I am using a VGG16 model with a few linear layers for a classification task. Due to the complexity of the problem, I had to apply the following transpose as shown in the code below.
class PatchNorm:
#def __init__(self):
def __call__(self, patch):
patch = np.swapaxes(patch[:, :, 0:3], -1, 0)
patch = np.stack([patch[2, :, :], patch[1, :, :], patch[0, :, :] ])
patch -= patch.min()
patch /= patch.max()
patch *= 255 # [0, 255] range
patch= patch.astype(np.uint8)
patch = np.swapaxes((patch), 0, -1)
patch = torch.tensor(patch)
patch = torch.permute(patch, (2, 0, 1))
patch = transforms.CenterCrop(size=(64, 64))(patch)
patch = transforms.Resize(size = (224, 224), interpolation = InterpolationMode.BICUBIC)(patch)/255
patch = transforms.Normalize((0.485, 0.456, 0.406),(0.229, 0.224, 0.225))(patch).to(dtype =torch.float32)
#patch = torch.permute(patch, (2, 0, 1))
return (patch)
I noticed that running this model on a TeslaV100 was almost as fast as running it on the cpu (Intel(R) Xeon(R) Silver 4215).
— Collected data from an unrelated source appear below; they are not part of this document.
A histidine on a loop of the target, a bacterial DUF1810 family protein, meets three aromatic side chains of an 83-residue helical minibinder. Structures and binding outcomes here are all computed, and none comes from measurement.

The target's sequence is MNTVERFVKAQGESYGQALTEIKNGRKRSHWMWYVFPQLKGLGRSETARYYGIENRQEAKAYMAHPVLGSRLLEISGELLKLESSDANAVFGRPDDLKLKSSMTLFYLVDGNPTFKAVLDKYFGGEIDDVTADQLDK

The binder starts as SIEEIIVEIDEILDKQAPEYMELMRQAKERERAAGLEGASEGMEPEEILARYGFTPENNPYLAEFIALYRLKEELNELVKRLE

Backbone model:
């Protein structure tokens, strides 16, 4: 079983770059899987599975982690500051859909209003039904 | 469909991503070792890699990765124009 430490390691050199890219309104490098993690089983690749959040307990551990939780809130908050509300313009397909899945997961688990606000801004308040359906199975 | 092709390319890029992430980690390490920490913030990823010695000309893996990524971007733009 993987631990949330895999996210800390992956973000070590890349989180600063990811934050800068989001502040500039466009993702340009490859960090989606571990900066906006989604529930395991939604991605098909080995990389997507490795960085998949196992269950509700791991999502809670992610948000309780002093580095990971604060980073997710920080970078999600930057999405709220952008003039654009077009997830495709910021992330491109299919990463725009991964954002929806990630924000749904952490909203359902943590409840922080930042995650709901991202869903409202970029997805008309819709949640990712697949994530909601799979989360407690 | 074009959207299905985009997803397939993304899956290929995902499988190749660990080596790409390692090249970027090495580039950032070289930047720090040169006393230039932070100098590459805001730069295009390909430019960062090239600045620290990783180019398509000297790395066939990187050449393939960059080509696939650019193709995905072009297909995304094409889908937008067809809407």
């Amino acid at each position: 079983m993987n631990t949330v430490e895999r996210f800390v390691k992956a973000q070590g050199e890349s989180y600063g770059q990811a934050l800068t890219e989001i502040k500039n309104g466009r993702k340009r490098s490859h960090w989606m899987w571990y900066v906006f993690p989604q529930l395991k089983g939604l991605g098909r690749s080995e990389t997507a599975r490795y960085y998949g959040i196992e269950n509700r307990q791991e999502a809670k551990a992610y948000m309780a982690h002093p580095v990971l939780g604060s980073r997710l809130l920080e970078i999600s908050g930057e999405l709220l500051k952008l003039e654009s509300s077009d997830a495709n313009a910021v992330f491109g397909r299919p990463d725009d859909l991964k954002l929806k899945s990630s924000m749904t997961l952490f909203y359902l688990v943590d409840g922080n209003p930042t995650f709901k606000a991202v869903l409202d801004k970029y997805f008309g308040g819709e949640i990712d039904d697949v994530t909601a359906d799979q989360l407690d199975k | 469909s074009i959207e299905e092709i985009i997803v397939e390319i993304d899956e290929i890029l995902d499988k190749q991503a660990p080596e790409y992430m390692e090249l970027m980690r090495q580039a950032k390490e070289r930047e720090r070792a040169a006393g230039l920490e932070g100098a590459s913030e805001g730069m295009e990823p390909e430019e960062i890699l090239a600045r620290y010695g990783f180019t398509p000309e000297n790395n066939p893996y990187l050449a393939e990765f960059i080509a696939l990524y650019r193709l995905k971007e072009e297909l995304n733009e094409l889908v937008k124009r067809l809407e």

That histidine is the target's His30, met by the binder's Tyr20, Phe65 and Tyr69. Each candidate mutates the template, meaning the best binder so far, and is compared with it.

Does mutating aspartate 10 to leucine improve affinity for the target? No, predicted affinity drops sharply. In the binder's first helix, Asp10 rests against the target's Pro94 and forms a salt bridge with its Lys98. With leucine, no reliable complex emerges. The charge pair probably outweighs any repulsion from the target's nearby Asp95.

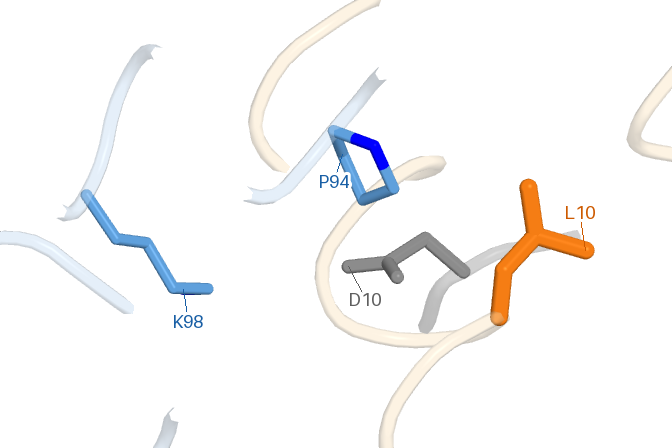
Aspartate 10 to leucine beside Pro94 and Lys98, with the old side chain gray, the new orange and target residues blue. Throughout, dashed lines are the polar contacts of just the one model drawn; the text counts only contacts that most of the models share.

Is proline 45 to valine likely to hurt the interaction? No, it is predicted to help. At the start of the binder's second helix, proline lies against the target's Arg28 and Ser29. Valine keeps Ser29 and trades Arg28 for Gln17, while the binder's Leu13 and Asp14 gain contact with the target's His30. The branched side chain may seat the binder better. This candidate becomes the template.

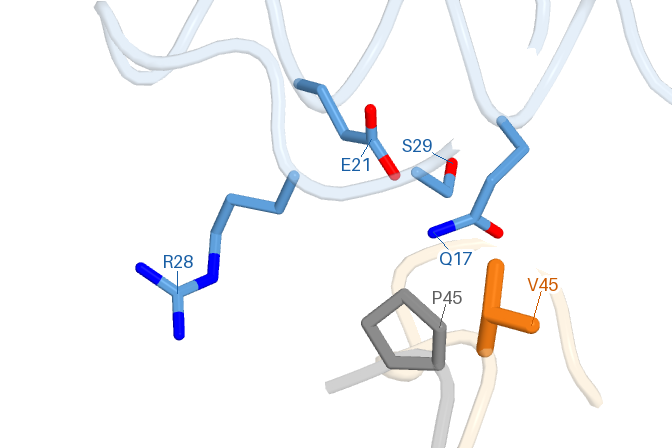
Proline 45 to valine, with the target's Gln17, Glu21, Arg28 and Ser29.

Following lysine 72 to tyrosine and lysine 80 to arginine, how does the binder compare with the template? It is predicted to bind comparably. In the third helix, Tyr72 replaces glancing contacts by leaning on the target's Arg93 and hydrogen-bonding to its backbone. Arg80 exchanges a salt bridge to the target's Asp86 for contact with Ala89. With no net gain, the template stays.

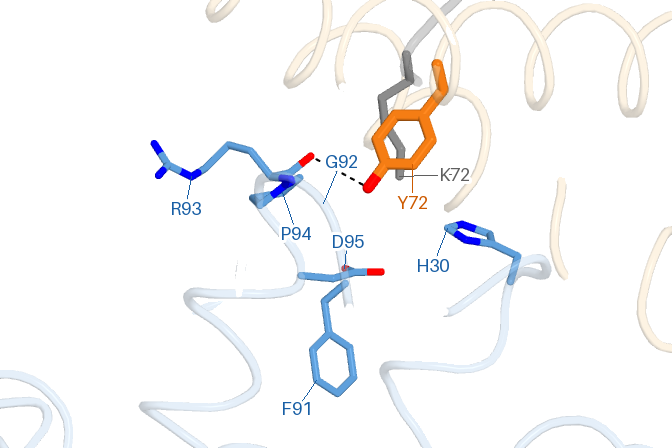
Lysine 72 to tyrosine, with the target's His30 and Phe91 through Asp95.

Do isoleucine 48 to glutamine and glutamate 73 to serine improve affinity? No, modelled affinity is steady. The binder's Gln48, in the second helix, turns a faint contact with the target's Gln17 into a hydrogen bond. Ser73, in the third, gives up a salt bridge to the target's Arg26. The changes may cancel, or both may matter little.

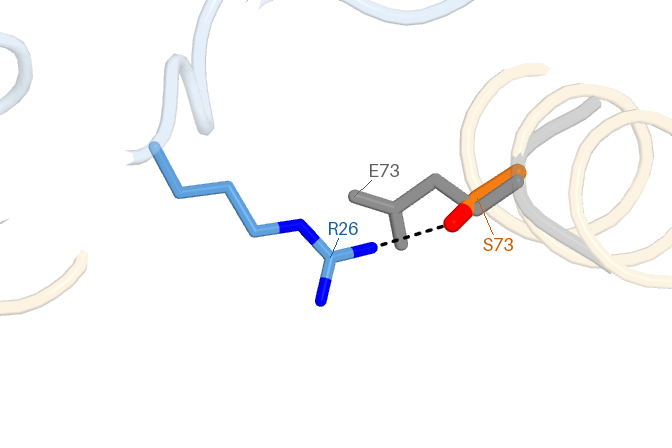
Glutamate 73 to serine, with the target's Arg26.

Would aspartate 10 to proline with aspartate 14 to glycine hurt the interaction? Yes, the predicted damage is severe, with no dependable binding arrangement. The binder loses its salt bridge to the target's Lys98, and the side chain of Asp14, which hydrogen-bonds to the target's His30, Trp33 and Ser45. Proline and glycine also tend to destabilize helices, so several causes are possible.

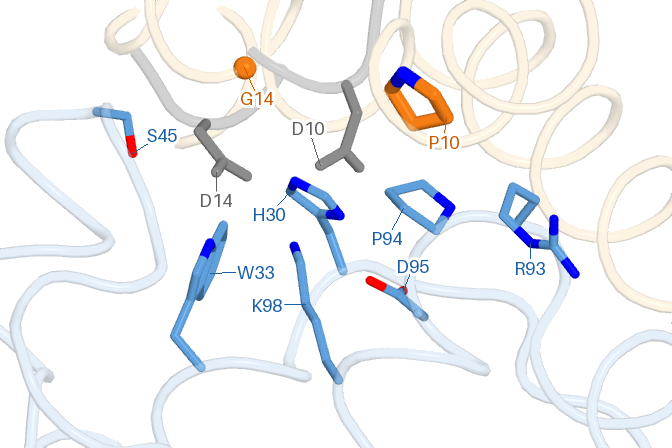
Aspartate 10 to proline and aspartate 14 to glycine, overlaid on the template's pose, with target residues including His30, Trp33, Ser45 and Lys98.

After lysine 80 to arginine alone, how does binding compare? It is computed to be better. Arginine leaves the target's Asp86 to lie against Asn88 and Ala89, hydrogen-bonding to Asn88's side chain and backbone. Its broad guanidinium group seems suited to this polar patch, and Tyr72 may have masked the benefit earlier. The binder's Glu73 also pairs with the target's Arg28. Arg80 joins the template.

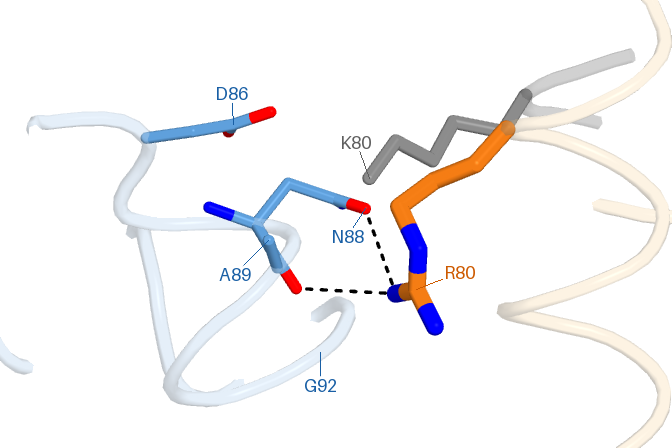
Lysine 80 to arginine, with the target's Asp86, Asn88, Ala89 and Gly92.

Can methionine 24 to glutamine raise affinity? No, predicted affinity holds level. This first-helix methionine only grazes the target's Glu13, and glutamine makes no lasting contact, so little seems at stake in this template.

I changed the num_workers in the dataloader to 8 and saw a significant rise in speed (from 1.5 hours to 14 mins). But with a higher num_workers the run was a bit laggy.
I was wondering whether a transforms as described above could be the cause of the slow-down? Thank you.
P.S. : Regarding the transforms, I have a .tiff Image with 10 channels, of which I only wish to take 3, reorder, min-max norm, multiply by 255, center crop to utilize only 64x64 pixels, divide by 255 (unnecessary I know), upsample to 224x224, use vgg16’s mean and std, reorder channels and return.